With the rollup of many independent waste haulers in the late 1990s, many construction companies found themselves with few service vendor choices. The family owners of Recycling Systems, Inc. (RSI) (Chicago, IL) had a great working relationship with many of the largest general contractors in the Chicago area (Walsh Construction, Orange Crush, Kiewit Western and others), several of whom suggested that Rich and Jerry Golf start a waste recycling and hauling company that would offer better service to contractors. With that in mind, RSI started carving out a niche for itself in February of 2000 with two trucks and 40 rolloff boxes. It took five years of constant effort to site, design, permit and finally build the Recycling Systems Material Recovery and Transfer Facility RSI now owns and operates in Chicago. The facility was actually built on a former brownfield site that was reclaimed and repurposed as the first and largest, state-of-the-art material recovery facility of its kind permitted in the city of Chicago. Jerry Golf and his family who own and operate RSI, decided from the beginning to deal primarily with recyclables from construction and demolition projects so the company would be independent from the “big waste” companies who controlled and owned the landfills in the area. RSI also had the foresight to see the trend toward Green Building and the need for this kind of operation in terms of diverting recyclables from jobsites, salvaging reusable materials, reducing waste travel to landfills and lowering the cost of landfill disposal. By recovering materials at its own facility, RSI is competitive in a marketplace of giants while providing a platform for sustainability and environmental stewardship. Covering the Chicagoland area—including the counties of Cook, Lake, Dupage, Will, McHenry and Kendall—RSI’s radius extends approximately 30 miles outside of downtown Chicago.
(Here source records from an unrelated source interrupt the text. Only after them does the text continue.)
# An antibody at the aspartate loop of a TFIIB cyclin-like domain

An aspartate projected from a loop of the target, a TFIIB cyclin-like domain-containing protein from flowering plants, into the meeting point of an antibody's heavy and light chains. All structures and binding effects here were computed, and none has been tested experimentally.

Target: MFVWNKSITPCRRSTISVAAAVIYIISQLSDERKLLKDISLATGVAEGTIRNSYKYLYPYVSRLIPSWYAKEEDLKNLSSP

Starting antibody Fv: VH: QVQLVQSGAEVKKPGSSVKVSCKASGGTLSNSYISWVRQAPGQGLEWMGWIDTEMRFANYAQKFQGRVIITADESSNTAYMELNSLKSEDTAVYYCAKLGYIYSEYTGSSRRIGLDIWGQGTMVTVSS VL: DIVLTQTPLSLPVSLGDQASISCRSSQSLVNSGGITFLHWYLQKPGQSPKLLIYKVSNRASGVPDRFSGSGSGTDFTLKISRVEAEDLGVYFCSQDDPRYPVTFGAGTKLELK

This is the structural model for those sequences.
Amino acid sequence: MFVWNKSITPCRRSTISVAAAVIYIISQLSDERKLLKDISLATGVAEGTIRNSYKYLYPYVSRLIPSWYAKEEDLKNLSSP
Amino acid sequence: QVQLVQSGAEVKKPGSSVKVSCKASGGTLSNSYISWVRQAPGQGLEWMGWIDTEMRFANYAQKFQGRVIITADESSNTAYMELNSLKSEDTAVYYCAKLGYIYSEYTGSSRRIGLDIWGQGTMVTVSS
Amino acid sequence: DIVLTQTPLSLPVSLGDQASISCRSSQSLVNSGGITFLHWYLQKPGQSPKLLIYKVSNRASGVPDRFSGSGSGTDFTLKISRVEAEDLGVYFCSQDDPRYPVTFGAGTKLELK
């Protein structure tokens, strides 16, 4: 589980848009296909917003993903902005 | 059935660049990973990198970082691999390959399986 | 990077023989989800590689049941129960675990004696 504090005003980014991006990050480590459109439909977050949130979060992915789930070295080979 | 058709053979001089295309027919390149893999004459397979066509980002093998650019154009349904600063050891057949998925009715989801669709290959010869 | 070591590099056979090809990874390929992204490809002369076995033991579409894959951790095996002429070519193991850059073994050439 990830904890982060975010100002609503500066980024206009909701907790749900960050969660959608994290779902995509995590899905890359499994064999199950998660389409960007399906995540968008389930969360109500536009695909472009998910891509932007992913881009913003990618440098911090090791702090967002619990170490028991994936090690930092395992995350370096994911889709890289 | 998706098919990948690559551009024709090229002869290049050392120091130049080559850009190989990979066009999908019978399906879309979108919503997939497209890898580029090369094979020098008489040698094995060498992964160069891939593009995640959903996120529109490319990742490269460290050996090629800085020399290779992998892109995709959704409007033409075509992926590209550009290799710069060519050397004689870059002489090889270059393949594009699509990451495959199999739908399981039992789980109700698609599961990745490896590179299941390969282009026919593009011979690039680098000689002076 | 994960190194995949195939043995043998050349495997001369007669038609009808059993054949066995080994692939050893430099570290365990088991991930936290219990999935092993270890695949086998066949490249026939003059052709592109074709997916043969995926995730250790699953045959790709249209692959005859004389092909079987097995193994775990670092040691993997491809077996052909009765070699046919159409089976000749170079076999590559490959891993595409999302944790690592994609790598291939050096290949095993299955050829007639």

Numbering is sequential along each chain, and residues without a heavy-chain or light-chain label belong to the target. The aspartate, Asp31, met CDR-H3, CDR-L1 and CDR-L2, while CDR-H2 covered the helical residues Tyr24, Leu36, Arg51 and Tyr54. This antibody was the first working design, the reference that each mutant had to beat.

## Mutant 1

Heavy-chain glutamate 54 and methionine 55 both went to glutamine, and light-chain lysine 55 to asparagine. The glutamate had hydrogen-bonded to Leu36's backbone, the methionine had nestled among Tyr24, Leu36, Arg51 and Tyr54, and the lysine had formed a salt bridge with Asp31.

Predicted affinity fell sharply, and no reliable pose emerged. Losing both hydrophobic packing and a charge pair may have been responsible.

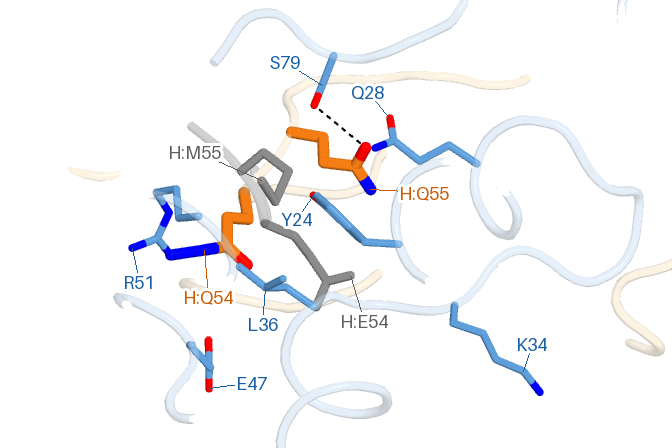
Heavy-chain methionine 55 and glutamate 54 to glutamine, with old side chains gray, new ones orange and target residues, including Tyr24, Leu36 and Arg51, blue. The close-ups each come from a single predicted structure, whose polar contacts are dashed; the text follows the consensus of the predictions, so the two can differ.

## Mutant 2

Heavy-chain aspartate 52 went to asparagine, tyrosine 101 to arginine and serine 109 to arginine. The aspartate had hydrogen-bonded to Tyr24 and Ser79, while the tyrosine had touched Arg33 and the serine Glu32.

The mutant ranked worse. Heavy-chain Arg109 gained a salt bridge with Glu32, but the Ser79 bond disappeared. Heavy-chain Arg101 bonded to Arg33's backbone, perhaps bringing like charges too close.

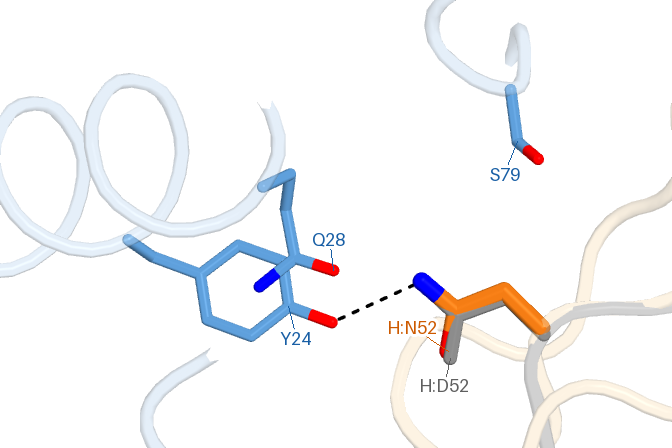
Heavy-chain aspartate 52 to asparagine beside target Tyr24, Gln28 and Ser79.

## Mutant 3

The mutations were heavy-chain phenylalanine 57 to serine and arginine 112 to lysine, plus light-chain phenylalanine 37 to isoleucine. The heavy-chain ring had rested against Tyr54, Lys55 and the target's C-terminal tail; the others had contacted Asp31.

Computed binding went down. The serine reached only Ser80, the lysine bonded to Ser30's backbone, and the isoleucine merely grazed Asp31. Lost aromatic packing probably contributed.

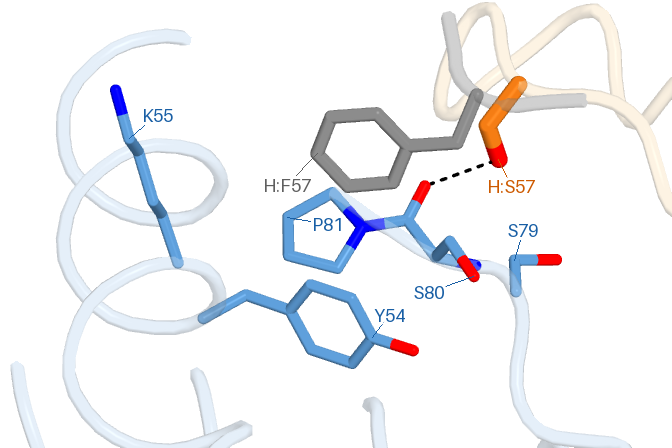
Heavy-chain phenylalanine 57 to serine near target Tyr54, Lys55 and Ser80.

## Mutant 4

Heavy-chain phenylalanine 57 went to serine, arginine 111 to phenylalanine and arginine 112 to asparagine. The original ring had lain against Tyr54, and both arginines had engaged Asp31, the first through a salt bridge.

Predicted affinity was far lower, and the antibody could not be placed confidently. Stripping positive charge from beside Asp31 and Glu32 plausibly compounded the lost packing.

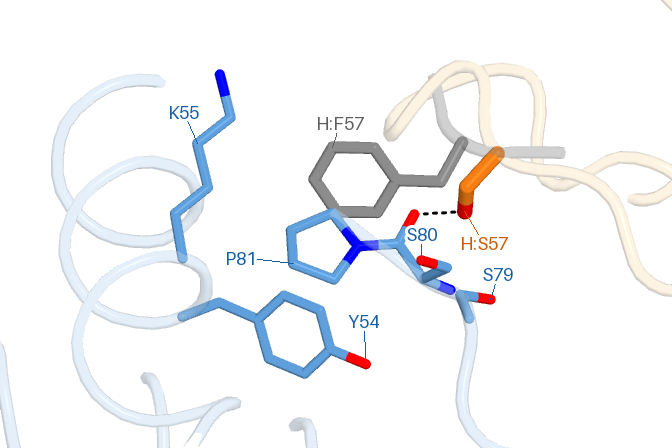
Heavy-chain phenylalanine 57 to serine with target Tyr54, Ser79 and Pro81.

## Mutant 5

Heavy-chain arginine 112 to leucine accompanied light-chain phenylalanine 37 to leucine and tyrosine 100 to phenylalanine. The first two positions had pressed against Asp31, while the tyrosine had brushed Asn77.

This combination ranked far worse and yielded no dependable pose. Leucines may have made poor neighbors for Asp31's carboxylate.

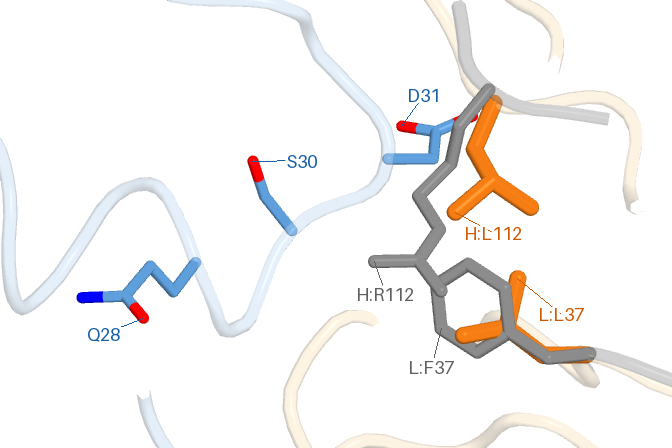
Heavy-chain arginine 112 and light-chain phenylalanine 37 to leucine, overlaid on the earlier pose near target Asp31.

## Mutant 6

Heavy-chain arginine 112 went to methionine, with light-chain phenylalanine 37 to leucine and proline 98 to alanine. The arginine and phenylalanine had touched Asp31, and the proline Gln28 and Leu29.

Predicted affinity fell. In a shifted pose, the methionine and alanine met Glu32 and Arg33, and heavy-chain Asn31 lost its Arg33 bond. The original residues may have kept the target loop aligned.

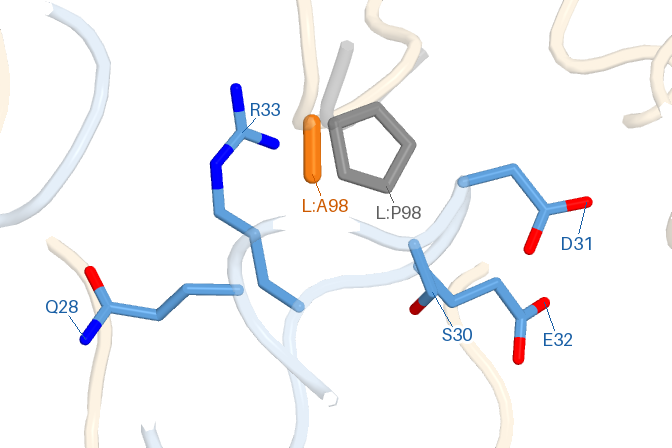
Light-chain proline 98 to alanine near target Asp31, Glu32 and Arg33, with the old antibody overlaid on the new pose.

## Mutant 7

The company currently has more than 60 trucks and 1,200 containers and trailers, employs approximately 200 people from the surrounding community and operates 24 hours per day, six days per week. In addition, since 2008, RSI has branched out to provide municipal solid waste hauling and disposal services to their customers.
Adapting to Change
In 2009, construction started plummeting 46 percent to $9.78 billion in the local area, marking the biggest decline in the Chicagoland area since McGraw- Hill began tracking the data in 1967. RSI has combated these stresses by first focusing on what the customer wants—service excellence and dollar value. Then, they evaluate their employees and processes to make sure they are giving each customer what he or she wants. In the current state of the economy, RSI has done what it does best—adapt to changing circumstances. “RSI has always been willing to take the lead on ventures and this has proven to be a success in combating the effects of a global economic downturn and a locally depressed construction industry,” says Cal King, General Manager. As a result of the economic downturn, RSI began to diversify its customer base by reaching out to homeowners and smaller contractors instead of focusing on only a few general contractors. It has also concentrated on building its brand and improving internal performance. RSI has created a cohesive brand strategy by making sweeping changes in the way it markets and advertises both the company and its services. Every initiative the company partakes in is in step with the company’s overall vision and philosophy to be the most trusted name in waste hauling. By focusing on a strategy that included re-designing the Web site to make it more user friendly, embracing the social media trend by claiming a presence on outlets such as twitter and facebook, and creating memorable ways to seek out RSI on the Internet with satellite Web sites such as www.rentourbox.com, RSI has been able to stay ahead of the competition and managed to increase some of its revenue streams more than 100 percent despite the country’s economic challenge.